Although there is no official curfew, nobody dares leave home. We are in a closed military zone. Once in a while some tanks drive by with intimidating noise, some of them flying an Israeli flag on top. As if any misunderstanding were possible. Only once we heard the sound of an ambulance which, by rare exception, was allowed to pass.

We are here with six people in the home of my in-laws. My Palestinian wife Mary, our daughter of four Jara, newly-born baby boy Tamer, Mary’s sister Jeanet and their mother. We were highly fortunate that Tamer (his name means ‘holder of dates’, or symbolically, holder of life) was born a few days before the beginning of the occupation.
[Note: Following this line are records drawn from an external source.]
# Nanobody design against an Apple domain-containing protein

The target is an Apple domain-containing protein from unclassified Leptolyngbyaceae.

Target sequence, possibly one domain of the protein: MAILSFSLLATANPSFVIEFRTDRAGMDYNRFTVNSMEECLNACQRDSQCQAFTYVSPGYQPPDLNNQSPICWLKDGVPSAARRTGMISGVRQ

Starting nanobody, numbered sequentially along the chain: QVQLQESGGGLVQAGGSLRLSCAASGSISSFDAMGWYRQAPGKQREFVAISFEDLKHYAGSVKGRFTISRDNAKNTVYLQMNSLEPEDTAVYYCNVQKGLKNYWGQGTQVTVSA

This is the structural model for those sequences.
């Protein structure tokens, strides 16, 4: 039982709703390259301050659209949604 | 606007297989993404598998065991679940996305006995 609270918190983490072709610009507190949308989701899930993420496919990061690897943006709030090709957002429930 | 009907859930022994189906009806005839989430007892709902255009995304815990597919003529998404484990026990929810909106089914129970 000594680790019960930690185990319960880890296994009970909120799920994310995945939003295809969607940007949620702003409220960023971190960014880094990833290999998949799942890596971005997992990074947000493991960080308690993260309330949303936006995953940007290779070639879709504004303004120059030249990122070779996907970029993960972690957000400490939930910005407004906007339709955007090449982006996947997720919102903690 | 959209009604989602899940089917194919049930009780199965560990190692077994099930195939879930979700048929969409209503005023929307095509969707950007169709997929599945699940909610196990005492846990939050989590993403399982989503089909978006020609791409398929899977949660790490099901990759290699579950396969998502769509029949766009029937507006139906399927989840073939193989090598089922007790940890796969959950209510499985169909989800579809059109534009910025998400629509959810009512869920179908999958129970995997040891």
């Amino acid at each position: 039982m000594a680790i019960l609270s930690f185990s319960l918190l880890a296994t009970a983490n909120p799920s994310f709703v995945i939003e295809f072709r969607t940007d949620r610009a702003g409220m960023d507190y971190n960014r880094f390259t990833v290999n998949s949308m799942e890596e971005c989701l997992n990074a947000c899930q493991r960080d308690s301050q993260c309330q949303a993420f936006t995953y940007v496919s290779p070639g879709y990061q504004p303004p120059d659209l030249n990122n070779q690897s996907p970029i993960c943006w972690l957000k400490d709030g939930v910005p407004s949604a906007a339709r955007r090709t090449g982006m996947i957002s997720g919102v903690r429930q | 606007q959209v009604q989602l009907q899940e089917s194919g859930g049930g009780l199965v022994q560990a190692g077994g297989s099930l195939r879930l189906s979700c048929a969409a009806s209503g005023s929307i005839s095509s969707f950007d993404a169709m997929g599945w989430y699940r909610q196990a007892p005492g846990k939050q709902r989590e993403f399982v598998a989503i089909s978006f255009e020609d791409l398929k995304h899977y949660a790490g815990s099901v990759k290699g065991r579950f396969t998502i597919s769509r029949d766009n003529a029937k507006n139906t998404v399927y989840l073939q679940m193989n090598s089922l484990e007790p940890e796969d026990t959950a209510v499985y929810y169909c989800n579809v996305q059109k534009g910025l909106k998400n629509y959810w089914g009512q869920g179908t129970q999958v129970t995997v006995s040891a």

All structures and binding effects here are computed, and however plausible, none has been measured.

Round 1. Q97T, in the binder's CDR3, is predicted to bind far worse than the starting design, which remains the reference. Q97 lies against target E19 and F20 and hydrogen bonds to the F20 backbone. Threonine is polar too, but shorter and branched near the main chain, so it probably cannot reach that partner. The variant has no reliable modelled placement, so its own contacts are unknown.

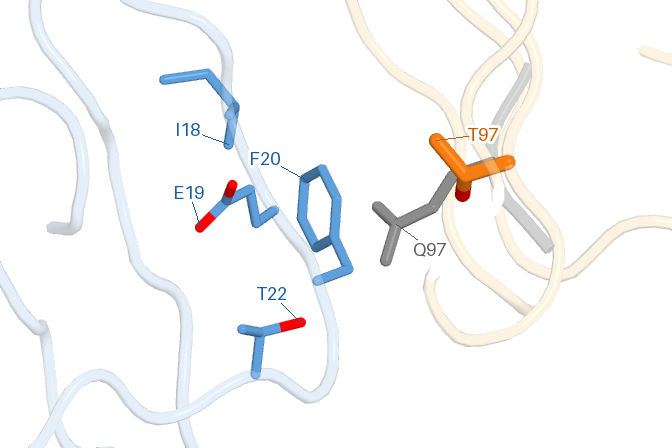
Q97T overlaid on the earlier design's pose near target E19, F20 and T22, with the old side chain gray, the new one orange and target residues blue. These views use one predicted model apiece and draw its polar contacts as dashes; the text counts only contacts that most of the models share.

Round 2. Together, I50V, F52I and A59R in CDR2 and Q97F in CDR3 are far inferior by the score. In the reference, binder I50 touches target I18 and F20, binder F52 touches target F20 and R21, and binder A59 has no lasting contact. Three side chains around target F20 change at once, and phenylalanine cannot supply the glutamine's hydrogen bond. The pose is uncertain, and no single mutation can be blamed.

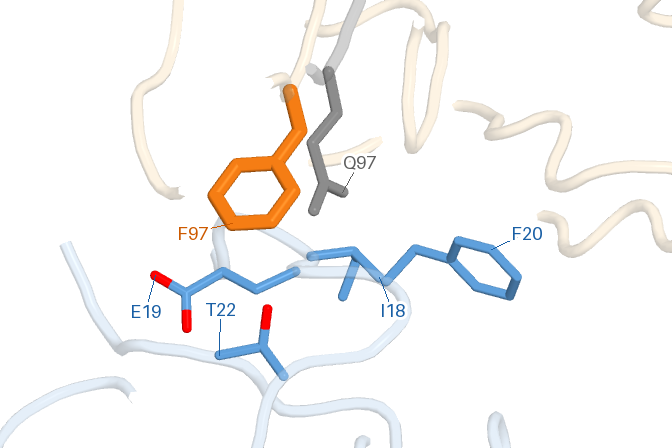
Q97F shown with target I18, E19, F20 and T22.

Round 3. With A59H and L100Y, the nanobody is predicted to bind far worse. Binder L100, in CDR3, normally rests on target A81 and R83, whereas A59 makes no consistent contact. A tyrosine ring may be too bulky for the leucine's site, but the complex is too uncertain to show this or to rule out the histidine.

At present no medical help can reach any house in Bethlehem. Mary timely went back home from the hospital. With more pain than usual we read about the baby who died during delivery on the first day of the re-occupation because the mother was not allowed to reach a hospital.

We chose to withdraw to my in-laws’ house to support each other better and also because our own house, a few hundred meters away, is opposite ‘Azza refugee camp and could be searched for armed men. Not that there is no chance that soldiers would search the home where we stay.

At the nearby Bethlehem university, the Brothers’ sleeping rooms were searched and the cafetaria occupied. Also the Freres School, where I am involved in an educational project for Moslem-Christian co-existence, have been invaded and occupied; we don’t know for how long. Near the educational institute where I advise, the little shops and houses coloured in dark green for the occasion of the Bethlehem 2000 festivities, have been severely damaged by soldiers. The tanks demolished several cars in the street, which now resembles a war zone.

The first day of the occupation, Tuesday, went on without electricity. During the evening we lit candles and went to sleep early. In the dark I tell Jara children’s stories, about the jungle and dangerous animals.

Like Tarzan, she jumps from the bed into my arms, stretched like tree branches. I am surprised how well she copes with the situation. She makes drawings which look as if they come from a dream country: nice peaceful houses with birds, and dancing children. She more or less knows what is happening and has her nicknames for Sharon but does not yet feel how extraordinary the situation is in which we now live.

“We have many tanks here, do you have them too?” she lightly asks Mary’s sister who calls from Paris. While I slowly sing love songs for Tamer, the most beautiful baby in the world, Jara breaks the spell, points to the window and asks, “Is that the sound of a tank?”